■ Data items:
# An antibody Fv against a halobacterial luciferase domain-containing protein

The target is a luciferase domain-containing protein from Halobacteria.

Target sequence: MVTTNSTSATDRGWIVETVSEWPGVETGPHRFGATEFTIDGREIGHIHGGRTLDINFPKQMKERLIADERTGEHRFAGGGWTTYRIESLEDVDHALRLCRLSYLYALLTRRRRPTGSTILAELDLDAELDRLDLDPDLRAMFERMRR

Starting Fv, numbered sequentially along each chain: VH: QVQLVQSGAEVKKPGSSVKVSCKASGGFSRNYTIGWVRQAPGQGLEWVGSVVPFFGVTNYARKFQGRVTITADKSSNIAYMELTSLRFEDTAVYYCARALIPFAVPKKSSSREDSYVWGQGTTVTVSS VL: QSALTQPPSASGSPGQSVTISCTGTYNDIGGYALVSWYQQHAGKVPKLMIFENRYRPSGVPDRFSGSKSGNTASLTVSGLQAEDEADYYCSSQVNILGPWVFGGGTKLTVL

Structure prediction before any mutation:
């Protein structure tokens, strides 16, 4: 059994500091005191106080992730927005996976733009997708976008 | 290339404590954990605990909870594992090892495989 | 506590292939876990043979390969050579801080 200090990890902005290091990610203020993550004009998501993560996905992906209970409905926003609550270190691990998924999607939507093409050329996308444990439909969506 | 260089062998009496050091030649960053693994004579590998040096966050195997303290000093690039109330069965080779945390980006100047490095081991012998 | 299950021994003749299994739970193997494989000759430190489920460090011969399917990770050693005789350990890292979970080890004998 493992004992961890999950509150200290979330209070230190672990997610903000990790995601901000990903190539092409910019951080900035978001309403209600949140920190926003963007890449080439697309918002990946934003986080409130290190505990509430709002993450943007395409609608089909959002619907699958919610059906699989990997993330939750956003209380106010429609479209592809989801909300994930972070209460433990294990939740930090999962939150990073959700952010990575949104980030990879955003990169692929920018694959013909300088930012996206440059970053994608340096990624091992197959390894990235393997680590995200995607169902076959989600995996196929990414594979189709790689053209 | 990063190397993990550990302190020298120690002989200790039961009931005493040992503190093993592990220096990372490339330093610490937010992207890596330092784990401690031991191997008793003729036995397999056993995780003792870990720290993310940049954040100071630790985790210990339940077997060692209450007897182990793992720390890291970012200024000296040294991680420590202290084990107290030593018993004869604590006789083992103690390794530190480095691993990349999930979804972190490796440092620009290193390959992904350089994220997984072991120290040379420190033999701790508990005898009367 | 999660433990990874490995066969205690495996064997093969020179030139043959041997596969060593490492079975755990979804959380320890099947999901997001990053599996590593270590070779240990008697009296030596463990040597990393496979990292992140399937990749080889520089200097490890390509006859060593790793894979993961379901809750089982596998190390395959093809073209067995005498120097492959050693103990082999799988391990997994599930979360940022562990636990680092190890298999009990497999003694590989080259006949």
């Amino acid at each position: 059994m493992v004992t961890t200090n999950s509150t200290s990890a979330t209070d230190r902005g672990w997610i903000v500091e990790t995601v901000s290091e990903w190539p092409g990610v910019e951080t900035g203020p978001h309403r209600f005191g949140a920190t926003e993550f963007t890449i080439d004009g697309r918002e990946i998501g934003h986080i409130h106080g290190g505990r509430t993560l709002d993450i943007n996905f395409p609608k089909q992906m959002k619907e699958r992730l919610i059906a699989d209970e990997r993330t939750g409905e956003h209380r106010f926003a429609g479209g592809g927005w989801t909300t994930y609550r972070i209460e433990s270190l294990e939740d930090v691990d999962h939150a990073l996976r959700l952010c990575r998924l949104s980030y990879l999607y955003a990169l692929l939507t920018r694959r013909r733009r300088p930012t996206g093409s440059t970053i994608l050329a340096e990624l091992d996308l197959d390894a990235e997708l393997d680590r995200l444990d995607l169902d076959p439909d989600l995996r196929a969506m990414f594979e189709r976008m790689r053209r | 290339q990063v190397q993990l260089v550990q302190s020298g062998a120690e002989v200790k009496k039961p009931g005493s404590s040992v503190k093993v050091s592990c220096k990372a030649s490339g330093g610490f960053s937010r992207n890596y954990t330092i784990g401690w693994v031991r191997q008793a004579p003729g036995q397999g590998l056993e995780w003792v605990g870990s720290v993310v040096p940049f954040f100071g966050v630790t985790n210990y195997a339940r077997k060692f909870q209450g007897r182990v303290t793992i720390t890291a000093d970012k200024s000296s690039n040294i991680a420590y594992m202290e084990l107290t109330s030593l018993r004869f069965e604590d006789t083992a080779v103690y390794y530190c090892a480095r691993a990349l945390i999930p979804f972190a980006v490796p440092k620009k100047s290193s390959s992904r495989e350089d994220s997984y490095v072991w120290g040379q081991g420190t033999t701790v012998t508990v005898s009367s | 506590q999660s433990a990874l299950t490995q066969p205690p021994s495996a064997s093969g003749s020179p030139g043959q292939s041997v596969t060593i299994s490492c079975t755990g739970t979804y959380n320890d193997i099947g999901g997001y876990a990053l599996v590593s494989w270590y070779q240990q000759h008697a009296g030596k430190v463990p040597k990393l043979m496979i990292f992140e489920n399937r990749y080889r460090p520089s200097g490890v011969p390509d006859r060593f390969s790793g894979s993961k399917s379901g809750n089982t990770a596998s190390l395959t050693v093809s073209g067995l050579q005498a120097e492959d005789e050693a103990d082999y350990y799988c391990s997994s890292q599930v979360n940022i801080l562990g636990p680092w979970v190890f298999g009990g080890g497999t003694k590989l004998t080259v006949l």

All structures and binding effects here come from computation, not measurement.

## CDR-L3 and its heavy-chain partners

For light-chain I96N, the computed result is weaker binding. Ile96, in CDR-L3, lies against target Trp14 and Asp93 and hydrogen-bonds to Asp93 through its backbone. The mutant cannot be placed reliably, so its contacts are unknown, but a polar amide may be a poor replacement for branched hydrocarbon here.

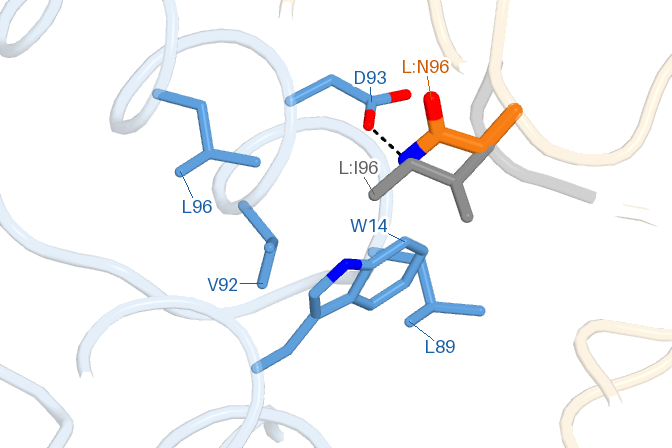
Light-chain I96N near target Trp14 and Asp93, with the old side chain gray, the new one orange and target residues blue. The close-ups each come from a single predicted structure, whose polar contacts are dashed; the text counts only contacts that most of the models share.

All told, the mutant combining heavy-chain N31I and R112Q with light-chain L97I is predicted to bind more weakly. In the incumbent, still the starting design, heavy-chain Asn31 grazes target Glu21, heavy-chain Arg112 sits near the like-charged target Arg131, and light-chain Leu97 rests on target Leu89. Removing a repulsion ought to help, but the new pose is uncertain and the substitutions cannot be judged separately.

■ Problem description: Look above for the line holding "The target is" and the line holding "Structure prediction before", then output exactly those two lines and every line between them, nothing more.

■ Answer:
The target is a luciferase domain-containing protein from Halobacteria.

Target sequence: MVTTNSTSATDRGWIVETVSEWPGVETGPHRFGATEFTIDGREIGHIHGGRTLDINFPKQMKERLIADERTGEHRFAGGGWTTYRIESLEDVDHALRLCRLSYLYALLTRRRRPTGSTILAELDLDAELDRLDLDPDLRAMFERMRR

Starting Fv, numbered sequentially along each chain: VH: QVQLVQSGAEVKKPGSSVKVSCKASGGFSRNYTIGWVRQAPGQGLEWVGSVVPFFGVTNYARKFQGRVTITADKSSNIAYMELTSLRFEDTAVYYCARALIPFAVPKKSSSREDSYVWGQGTTVTVSS VL: QSALTQPPSASGSPGQSVTISCTGTYNDIGGYALVSWYQQHAGKVPKLMIFENRYRPSGVPDRFSGSKSGNTASLTVSGLQAEDEADYYCSSQVNILGPWVFGGGTKLTVL

Structure prediction before any mutation:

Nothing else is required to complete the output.